Marcus Sedgwick - Mister Memory


Rating: 4/5

Review:
Good, but not Sedgwick's best



I enjoyed this book, particularly in its later stages.  It's perhaps not Marcus Sedgwick at his brilliant best, but it's still very good.

Set in Paris in 1899, this is the story of Marcel Despres who has a remarkable gift: he remembers *everything*.  This is also a grave burden as he has extreme difficulty sorting the important things from the irrelevant in his memories which gives him considerable social difficulties, too.  The book opens with his arrest for the murder of his wife and what plays out is both an investigation of what memory is and what it means to us and a conspiracy thriller.  It's a fine, ambitious idea which is only partially successfully realised, I think.

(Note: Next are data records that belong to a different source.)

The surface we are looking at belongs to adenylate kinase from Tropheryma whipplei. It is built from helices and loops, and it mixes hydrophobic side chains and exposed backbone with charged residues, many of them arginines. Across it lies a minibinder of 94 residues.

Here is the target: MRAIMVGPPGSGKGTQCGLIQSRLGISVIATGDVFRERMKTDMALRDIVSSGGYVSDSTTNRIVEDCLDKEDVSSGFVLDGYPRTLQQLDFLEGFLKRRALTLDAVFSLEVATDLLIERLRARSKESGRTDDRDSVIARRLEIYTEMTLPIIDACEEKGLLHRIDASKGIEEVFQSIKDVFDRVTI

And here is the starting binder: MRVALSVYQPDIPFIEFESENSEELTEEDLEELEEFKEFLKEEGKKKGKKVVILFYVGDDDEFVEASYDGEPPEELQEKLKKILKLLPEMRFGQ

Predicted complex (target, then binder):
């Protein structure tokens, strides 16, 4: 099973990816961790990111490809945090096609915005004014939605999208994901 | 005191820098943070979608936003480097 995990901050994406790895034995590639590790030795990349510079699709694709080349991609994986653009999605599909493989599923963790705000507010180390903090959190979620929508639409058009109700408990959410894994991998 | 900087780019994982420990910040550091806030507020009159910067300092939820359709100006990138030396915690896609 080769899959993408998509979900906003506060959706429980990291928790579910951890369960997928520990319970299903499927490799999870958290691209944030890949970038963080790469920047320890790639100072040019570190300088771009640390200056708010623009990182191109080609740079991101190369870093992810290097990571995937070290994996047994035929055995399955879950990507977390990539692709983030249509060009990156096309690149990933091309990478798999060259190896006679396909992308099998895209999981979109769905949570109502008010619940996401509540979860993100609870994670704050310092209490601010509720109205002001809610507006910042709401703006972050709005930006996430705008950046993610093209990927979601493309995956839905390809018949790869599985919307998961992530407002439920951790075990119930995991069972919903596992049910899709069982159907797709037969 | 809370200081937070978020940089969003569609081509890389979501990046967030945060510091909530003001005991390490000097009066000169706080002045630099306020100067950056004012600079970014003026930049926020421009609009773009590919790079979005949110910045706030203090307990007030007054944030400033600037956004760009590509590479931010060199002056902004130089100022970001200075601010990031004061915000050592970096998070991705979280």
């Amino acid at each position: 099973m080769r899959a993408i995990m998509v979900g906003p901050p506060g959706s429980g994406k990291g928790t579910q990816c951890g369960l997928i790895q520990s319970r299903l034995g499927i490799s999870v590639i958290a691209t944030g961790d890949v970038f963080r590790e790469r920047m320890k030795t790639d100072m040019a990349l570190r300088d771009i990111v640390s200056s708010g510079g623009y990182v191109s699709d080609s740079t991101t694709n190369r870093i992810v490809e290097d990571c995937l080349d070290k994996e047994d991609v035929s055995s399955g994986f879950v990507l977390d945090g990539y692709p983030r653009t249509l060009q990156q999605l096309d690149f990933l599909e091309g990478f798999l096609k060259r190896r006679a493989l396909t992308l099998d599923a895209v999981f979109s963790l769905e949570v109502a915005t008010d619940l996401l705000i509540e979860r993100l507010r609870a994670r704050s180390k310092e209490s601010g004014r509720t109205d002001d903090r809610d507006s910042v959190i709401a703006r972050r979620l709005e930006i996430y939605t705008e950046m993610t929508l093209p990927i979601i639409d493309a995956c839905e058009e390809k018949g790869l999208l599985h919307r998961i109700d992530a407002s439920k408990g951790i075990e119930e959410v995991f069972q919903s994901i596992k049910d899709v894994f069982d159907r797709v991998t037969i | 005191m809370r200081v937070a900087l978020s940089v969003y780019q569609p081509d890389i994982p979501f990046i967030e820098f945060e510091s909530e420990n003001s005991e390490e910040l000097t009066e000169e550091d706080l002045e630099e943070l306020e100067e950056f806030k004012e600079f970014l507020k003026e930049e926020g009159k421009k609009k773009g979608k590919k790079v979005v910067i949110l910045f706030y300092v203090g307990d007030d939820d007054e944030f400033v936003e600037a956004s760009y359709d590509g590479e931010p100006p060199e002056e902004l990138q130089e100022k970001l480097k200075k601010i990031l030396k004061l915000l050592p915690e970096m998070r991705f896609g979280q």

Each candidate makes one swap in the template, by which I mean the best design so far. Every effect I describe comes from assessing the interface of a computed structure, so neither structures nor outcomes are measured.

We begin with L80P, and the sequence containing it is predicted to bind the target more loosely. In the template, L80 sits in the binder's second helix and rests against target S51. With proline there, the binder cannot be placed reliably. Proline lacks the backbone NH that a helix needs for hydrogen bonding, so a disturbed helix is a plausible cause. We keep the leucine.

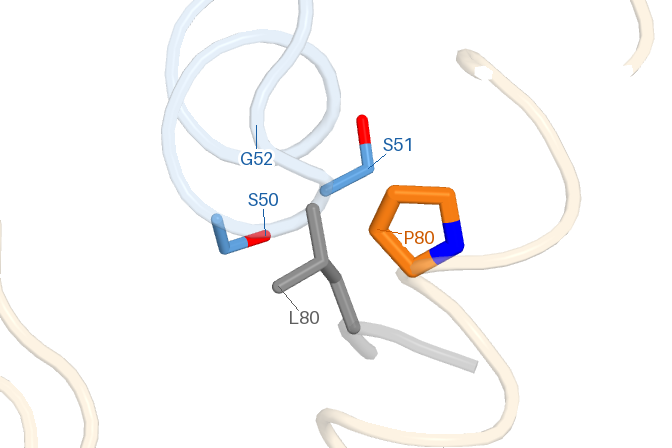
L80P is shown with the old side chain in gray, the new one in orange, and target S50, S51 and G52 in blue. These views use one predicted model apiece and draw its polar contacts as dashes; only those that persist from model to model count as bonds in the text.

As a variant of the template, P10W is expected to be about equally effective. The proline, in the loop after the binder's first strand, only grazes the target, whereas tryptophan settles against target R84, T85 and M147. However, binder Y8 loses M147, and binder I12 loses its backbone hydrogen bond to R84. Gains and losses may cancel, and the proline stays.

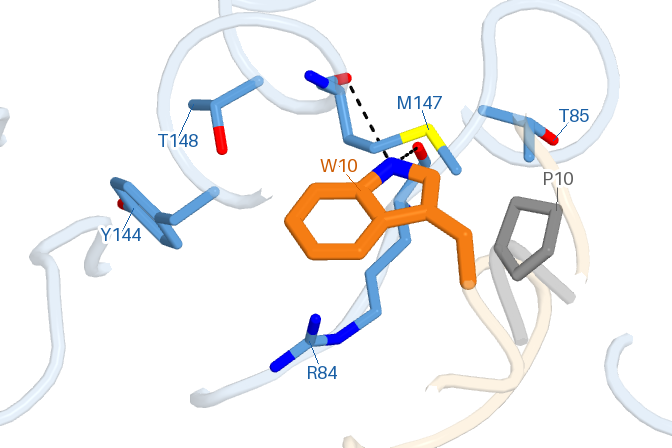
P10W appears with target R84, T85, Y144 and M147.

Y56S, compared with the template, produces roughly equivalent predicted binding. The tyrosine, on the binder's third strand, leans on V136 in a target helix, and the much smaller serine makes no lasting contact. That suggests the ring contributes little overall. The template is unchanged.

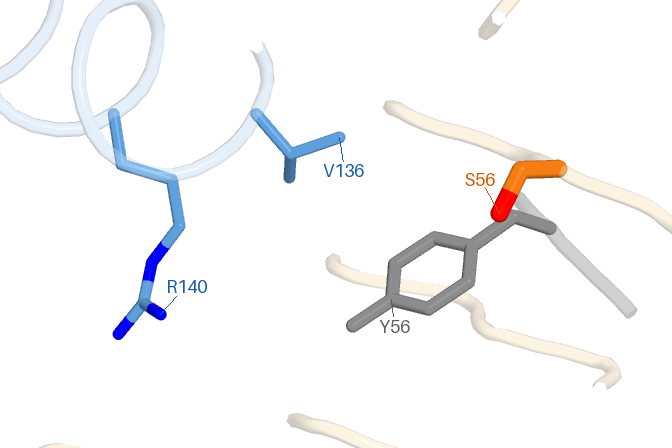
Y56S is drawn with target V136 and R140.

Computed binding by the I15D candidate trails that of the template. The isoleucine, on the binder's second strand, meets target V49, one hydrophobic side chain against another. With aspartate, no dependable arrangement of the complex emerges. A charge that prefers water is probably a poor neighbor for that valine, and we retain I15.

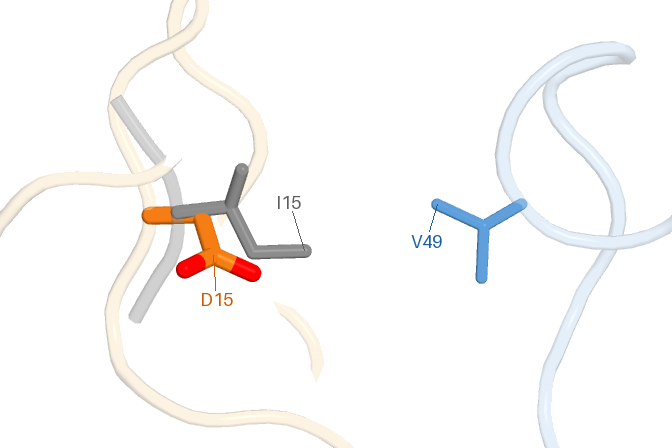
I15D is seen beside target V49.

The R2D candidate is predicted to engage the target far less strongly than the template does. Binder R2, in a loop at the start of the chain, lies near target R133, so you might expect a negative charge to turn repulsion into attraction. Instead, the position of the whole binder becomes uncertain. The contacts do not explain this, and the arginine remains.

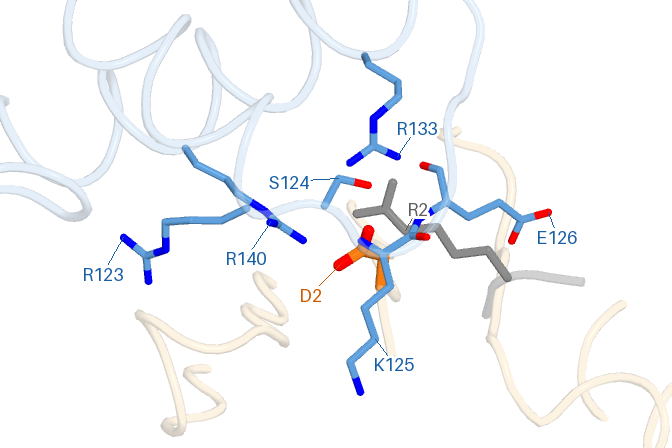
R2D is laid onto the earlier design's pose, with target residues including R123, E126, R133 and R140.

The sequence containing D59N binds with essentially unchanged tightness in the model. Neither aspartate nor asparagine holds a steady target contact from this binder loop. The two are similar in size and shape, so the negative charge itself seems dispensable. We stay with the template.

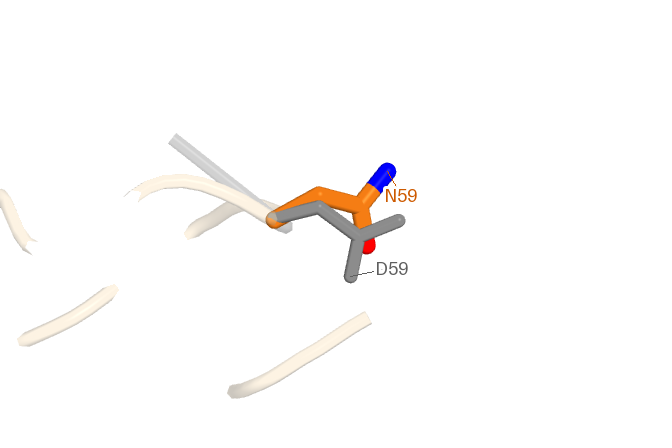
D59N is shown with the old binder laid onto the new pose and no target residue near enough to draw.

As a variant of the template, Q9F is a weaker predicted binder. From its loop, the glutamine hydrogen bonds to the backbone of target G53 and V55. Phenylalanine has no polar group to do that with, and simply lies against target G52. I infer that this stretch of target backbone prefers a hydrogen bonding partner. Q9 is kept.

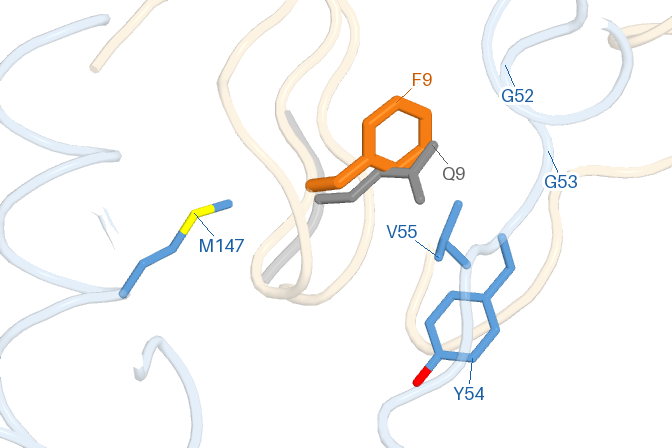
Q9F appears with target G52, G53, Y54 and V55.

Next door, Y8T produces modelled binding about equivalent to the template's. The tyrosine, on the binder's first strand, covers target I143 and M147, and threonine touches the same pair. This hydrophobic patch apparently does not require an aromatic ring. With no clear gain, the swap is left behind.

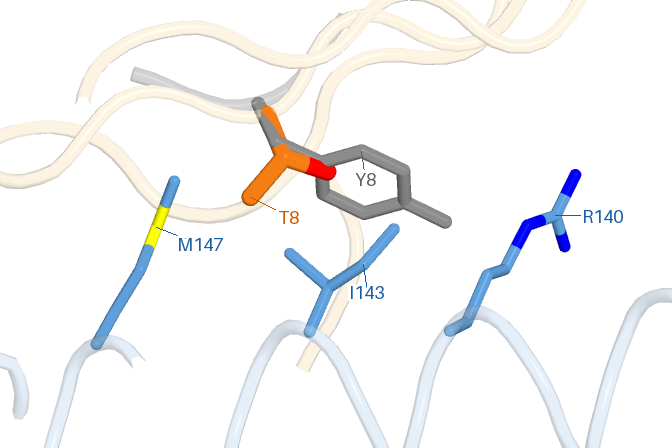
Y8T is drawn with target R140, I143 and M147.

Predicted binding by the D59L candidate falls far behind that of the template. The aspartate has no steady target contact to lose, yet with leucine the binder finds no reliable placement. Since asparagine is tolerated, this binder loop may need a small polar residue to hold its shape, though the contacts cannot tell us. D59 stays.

Sedgwick is a brilliant storyteller with a remarkable gift for getting inside his subjects' heads and really brining them convincingly to life.  He manages this very well, but only some of the time here.  The opening 100 pages especially seemed rather stodgy to me.  He creates a superb atmosphere of decadent, violent fin-de-siècle Paris and gives us believable characters, but it all feels a bit slow and worthy in a way that, for example, the brilliant She Is Not Invisble never is.  As the pace of the plot begins to pick up things improve considerably and what could be a rather run-of-the-mill story of Battling Corruption In High Places is very well developed with building tension, carefully placed revelation and some genuinely surprising events making it exciting and gripping…eventually.

Throughout this, the character and struggles of Marcel Despres are explored and again, it's only partially successful.  It's believable and in places rather interesting, but it all hangs rather heavily rather than illuminating the book, so I was relieved when the plot began to move along and Marcel's mental state receded into the background a little.

Nathan Filer, Gavin Extence, Jem Lester and many others including Marcus Sedgwick himself have shown what excellent, involving books can be centred on disability and mental illness.  This doesn't really succeed as well as some, but it's still well worth reading.  As always with Sedgwick, it's readable, well researched and has plenty of value to say – it's just not quite as brilliant as some of his others.